The Devil is in The Tails. Entrepreneurial Uncertainty and Strategic Changes: Evidence from a Field Experiment in India

This study explores the role of theory-based experimentation (TbE) in entrepreneurship, focusing on its impact within contexts of fundamental uncertainty. Conducted over 14 months with early-stage entrepreneurs in Hyderabad, India, during the COVID-19 pandemic, the research delves into the relationship between uncertainty, theory-based decision-making, and entrepreneurial actions such as pivoting. The findings indicate that TbE entrepreneurs demonstrate higher willingness to change theory, registering more strategic changes (pivots) compared to a control group. TbE entrepreneurs exhibit a higher tolerance for uncertainty, valuing both uncertainty in their predictions and the potential for higher rewards.

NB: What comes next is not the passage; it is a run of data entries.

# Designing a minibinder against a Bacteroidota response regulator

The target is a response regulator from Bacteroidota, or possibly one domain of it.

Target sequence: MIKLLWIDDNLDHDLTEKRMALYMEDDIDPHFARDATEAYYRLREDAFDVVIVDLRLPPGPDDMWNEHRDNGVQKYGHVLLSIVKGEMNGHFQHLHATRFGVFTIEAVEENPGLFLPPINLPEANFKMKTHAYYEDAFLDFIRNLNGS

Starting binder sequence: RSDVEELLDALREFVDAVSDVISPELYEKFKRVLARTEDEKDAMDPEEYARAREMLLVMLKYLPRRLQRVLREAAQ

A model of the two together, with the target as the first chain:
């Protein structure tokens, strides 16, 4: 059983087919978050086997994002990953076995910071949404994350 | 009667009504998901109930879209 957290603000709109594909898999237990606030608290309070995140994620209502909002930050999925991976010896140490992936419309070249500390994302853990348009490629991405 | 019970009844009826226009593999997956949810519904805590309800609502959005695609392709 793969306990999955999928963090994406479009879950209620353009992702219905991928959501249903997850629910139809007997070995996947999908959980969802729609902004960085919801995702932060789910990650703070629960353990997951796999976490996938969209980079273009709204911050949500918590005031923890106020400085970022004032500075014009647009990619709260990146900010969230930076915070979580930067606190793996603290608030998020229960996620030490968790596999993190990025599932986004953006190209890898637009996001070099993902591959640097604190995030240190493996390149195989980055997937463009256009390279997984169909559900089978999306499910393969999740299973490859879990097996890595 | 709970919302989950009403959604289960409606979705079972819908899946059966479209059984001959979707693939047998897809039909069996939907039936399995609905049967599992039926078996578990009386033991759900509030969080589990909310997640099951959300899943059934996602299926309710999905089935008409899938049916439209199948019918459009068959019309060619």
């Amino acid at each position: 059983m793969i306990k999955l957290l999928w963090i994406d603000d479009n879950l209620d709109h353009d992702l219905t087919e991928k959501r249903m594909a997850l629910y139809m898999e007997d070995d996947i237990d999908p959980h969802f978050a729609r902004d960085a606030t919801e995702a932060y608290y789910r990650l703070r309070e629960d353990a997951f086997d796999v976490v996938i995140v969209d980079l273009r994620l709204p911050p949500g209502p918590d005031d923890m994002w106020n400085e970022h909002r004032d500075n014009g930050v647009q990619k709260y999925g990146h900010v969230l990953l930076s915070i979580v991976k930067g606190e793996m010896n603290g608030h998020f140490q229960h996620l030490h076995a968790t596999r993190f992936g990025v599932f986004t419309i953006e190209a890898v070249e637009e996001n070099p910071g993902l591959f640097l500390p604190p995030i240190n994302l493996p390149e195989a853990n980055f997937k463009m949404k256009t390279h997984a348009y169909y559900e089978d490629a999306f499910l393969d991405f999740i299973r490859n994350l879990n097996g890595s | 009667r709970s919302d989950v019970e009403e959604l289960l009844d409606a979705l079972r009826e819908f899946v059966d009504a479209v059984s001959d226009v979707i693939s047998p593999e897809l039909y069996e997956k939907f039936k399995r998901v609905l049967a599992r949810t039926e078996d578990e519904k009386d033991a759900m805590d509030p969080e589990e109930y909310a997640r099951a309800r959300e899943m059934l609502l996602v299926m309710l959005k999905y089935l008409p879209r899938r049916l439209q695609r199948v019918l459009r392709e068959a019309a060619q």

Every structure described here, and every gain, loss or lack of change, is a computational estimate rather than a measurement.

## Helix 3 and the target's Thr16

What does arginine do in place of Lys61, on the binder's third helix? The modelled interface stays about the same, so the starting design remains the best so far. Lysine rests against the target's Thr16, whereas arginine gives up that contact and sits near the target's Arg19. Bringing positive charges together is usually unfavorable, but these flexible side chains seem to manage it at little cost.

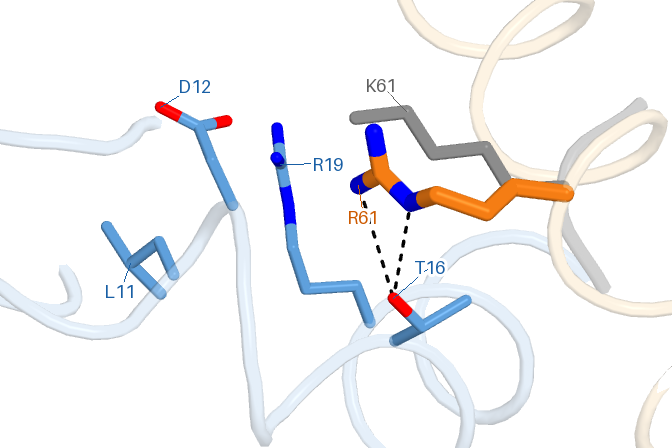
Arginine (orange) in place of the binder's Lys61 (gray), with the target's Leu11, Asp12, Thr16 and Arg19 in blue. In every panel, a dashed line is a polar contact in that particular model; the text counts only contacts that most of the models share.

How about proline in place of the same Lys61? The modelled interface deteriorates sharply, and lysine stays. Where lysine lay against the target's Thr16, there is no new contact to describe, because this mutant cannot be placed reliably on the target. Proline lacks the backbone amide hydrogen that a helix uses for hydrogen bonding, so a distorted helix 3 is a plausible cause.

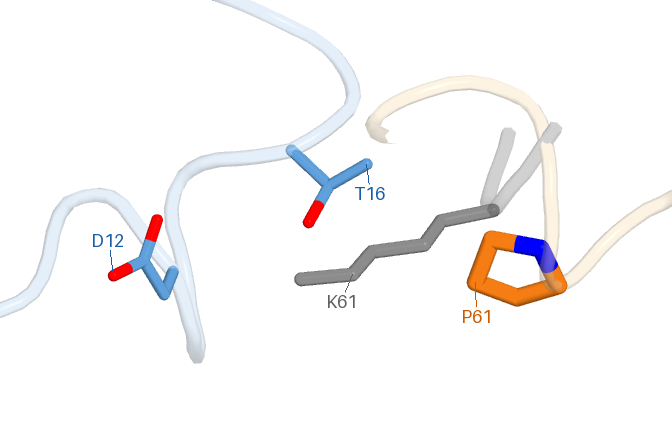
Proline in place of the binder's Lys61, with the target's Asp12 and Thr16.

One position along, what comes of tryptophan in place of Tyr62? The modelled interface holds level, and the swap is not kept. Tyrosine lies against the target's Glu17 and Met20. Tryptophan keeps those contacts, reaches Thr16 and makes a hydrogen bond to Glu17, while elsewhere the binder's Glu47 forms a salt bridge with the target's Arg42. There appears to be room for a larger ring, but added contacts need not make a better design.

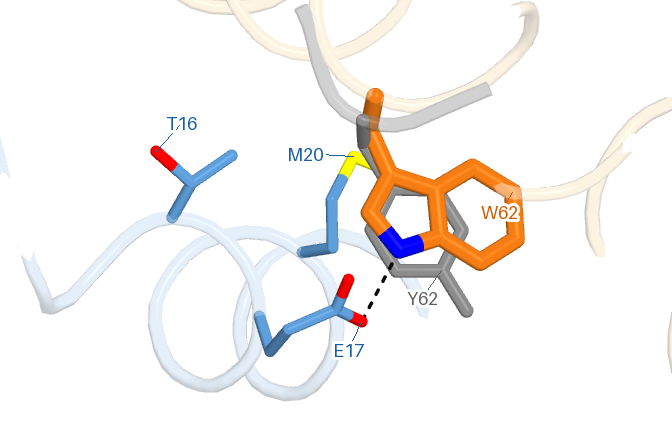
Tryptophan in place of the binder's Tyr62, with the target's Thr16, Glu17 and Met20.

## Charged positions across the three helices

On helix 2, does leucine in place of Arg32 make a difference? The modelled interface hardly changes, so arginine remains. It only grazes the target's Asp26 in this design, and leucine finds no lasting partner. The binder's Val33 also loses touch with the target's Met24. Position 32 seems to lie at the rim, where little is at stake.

The study suggests that TbE entrepreneurs show a greater openness to uncertain value realizations in their projects. Additionally, the research contributes to entrepreneurship studies by empirically capturing entrepreneurs' perceived uncertainty and substantiating the theoretical debate on the entrepreneurship-uncertainty nexus. It also adds to the growing body of research emphasizing the benefits of theorizing in decision-making processes.